July 1, 2019: The country's domestic production of crude oil has witnessed around 12. 8 percent increase during July-March of last fiscal year.
The domestic production of crude oil remained 24.6 million barrels during the period under review as compared to 21.8 million barrels in the same period of year 2017-18.
The oil import decreased by 15.38 percent mainly due to increase in international prices. The quantity of imported crude oil remained 6.6 million tons worth $3.4 billion as compared to 7.8 million tons worth $2.9 billion during the corresponding period of 2017-18.
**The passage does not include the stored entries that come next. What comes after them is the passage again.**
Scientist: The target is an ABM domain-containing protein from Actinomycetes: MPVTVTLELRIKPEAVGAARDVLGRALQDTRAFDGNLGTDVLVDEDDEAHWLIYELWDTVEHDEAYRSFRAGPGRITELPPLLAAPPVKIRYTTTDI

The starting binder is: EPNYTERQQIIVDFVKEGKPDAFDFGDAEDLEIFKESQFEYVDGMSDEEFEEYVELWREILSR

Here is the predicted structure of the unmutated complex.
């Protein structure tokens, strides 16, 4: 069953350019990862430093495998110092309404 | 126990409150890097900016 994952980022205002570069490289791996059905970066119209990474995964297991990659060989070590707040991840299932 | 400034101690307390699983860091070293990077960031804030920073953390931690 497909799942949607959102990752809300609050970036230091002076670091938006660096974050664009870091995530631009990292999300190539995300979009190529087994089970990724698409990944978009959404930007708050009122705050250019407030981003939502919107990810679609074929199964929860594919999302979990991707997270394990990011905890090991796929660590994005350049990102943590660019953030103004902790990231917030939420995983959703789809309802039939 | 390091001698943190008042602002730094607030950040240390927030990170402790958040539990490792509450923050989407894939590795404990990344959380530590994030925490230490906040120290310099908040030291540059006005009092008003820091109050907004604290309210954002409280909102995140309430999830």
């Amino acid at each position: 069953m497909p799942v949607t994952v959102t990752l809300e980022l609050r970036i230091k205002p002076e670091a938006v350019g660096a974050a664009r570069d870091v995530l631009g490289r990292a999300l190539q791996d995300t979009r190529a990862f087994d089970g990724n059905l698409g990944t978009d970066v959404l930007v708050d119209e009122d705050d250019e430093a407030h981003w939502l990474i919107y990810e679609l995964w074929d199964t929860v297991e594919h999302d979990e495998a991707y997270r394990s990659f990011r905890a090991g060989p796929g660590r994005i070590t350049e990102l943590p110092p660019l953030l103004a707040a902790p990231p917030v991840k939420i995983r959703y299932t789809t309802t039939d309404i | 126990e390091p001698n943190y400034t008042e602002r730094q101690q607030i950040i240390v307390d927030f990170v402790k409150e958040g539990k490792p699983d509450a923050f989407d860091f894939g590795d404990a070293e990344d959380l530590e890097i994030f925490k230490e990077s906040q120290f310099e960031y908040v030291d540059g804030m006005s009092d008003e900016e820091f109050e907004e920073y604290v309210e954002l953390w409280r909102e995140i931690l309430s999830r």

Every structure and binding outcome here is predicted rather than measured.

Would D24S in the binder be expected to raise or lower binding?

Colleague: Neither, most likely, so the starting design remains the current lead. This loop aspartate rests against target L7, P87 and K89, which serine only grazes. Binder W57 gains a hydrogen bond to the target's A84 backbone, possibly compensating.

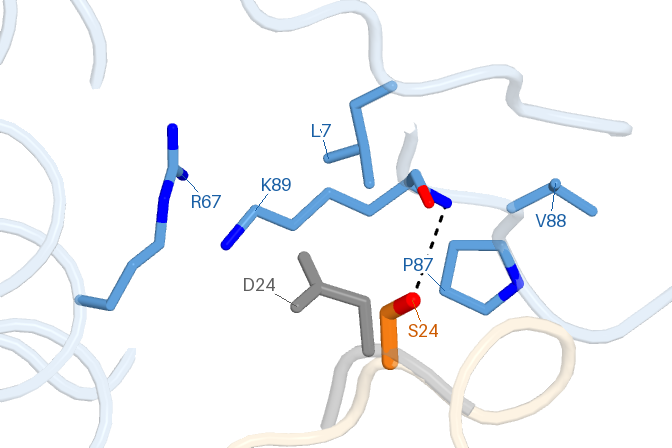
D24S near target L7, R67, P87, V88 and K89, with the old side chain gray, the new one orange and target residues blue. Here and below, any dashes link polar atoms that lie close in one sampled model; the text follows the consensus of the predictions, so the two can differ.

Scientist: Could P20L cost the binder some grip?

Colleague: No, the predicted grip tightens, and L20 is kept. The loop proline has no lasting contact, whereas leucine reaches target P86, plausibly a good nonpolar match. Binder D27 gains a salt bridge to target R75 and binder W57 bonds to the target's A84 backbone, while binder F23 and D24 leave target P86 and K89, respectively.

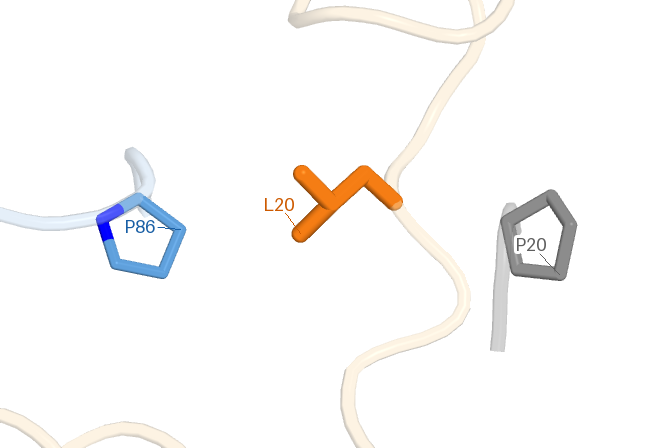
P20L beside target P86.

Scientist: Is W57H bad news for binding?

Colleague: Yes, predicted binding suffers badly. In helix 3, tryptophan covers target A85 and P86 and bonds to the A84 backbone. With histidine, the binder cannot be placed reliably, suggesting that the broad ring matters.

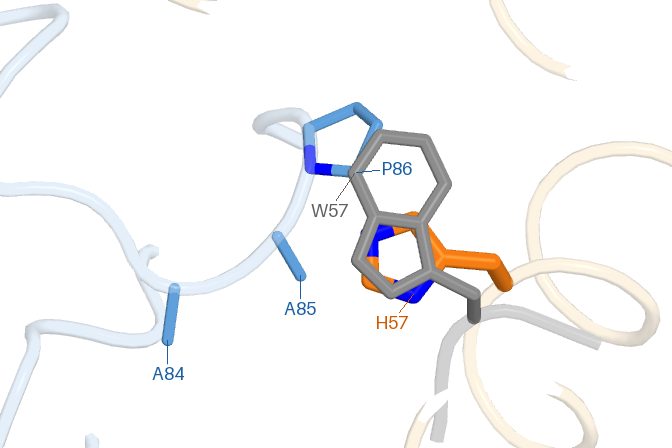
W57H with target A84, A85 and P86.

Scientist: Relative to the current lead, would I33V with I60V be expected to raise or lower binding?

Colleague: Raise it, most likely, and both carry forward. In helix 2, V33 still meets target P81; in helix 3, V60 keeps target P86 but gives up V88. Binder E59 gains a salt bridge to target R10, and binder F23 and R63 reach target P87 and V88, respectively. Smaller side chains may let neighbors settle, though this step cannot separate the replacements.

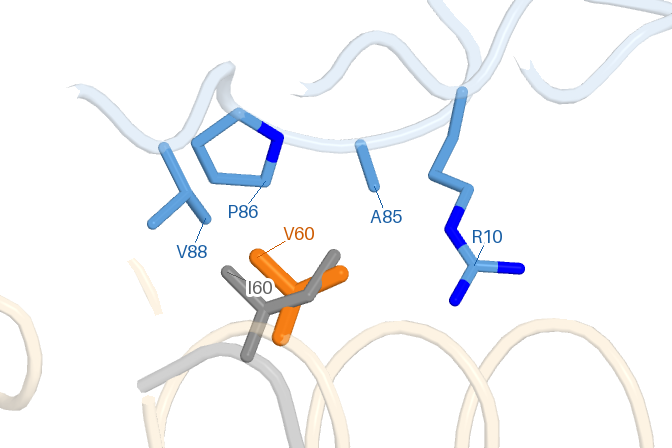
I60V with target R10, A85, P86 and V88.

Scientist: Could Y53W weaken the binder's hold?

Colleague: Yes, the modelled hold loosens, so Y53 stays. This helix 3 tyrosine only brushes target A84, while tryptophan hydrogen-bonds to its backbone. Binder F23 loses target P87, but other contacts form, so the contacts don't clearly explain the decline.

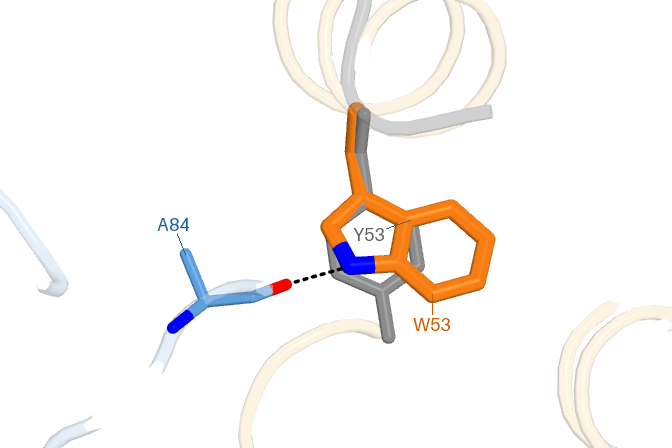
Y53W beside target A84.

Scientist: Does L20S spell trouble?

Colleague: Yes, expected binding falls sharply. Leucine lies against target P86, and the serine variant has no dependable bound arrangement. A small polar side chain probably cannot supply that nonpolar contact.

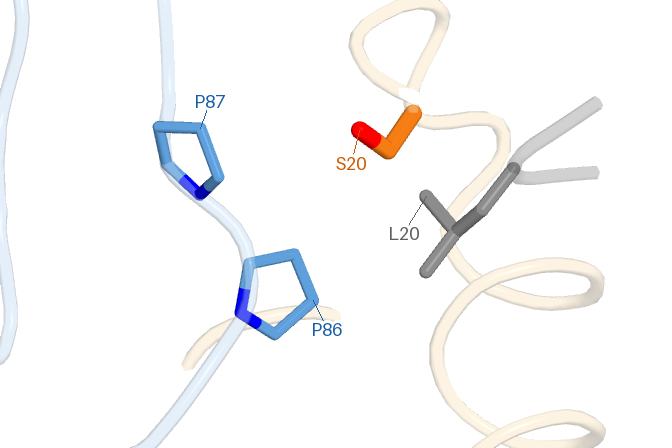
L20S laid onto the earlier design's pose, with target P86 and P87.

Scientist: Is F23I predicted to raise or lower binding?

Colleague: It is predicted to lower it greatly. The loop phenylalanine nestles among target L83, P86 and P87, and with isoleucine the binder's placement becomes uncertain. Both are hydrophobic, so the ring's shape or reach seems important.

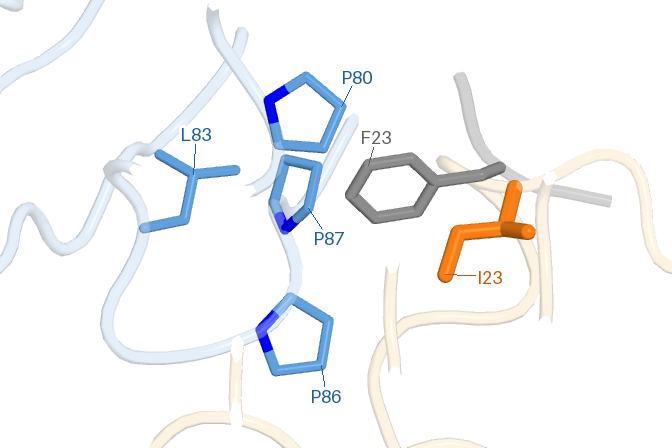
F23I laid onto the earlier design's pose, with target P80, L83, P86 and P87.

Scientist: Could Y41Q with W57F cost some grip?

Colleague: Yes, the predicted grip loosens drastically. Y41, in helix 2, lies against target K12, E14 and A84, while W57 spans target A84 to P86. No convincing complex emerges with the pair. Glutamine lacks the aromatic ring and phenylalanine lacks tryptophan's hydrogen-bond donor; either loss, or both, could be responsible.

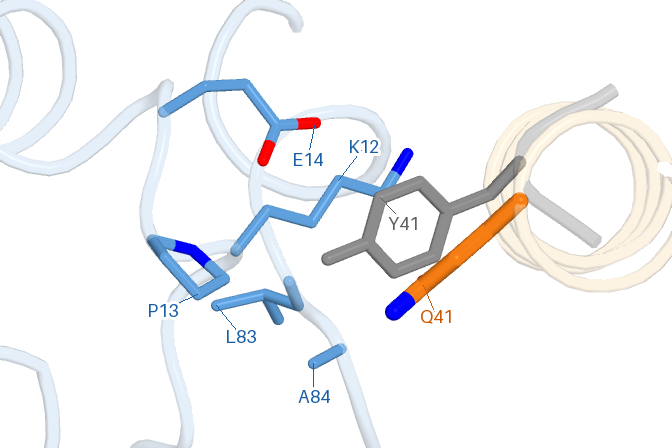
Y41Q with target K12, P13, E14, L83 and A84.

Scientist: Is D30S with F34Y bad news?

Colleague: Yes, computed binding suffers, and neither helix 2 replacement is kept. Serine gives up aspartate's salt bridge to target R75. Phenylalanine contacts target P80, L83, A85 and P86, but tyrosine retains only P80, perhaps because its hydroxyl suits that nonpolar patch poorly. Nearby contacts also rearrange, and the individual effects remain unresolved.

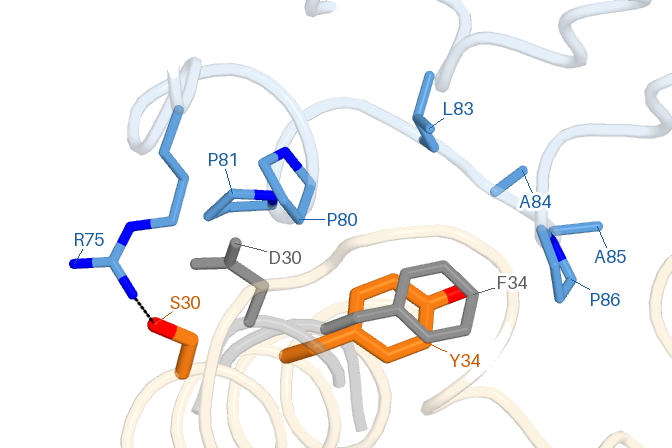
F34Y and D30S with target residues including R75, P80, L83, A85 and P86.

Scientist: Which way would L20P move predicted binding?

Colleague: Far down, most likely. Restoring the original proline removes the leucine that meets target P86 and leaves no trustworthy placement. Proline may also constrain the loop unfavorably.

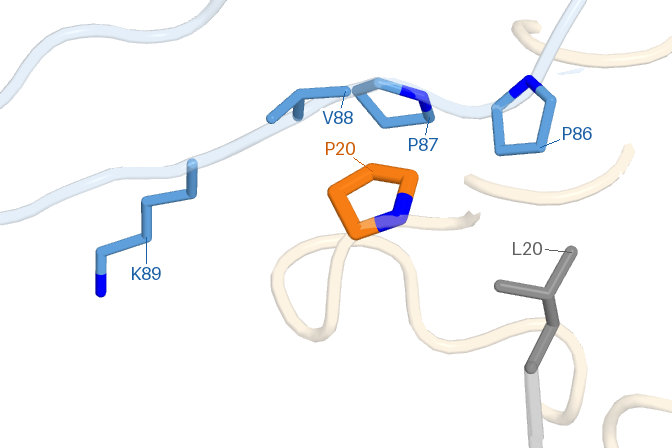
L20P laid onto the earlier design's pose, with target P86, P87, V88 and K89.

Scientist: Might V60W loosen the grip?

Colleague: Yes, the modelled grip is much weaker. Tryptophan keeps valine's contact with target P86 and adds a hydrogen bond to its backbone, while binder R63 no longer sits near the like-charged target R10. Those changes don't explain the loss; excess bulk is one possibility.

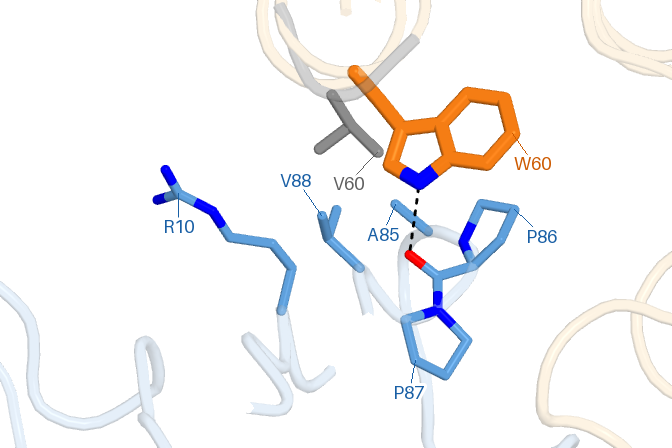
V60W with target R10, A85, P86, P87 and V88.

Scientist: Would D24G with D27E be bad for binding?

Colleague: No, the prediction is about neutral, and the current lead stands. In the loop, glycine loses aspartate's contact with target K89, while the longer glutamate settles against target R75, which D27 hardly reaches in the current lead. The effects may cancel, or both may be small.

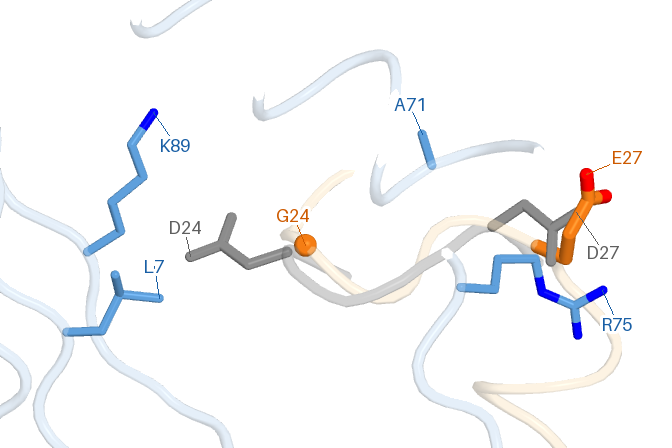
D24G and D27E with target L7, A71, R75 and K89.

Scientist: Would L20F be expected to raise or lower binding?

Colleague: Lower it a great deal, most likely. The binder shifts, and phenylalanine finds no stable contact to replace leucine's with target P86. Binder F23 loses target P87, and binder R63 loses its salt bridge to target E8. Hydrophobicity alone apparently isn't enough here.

Oil Marketing Companies, in the year 2017-18, imported around 13.3 million ton (mt) of different petroleum products to meet its ever growing energy needs. Out of this, the private sector companies imported around 38 percent petroleum products including High Speed Diesel (HSD), High Sulphur Fuel Oil and Low Sulphur Fuel Oil (HSFO/LSFO), Jet Fuel, Motor Gasoline (Mogas), RON (Research Octane Number) 95 and 97 under specified quality and testing mechanism notified by Oil and Gas Regulatory Authority (OGRA).
During the period, around 13,343,737 mt petroleum products were imported from nine countries including United Arab Emirates, Oman, Kuwait, Saudi Arabia, Singapore, Malaysia, Netherlands, Belgium and Norway.
The Oil and Gas Regulatory Authority (OGRA), being a watchdog, pursues an effective policy regarding sampling and testing of the imported petroleum products for onward distribution in every nook and cranny of the country.
Under the policy, the imported petroleum products, conforming to the approved specifications notified by the Petroleum Division, are allowed to be used in the country.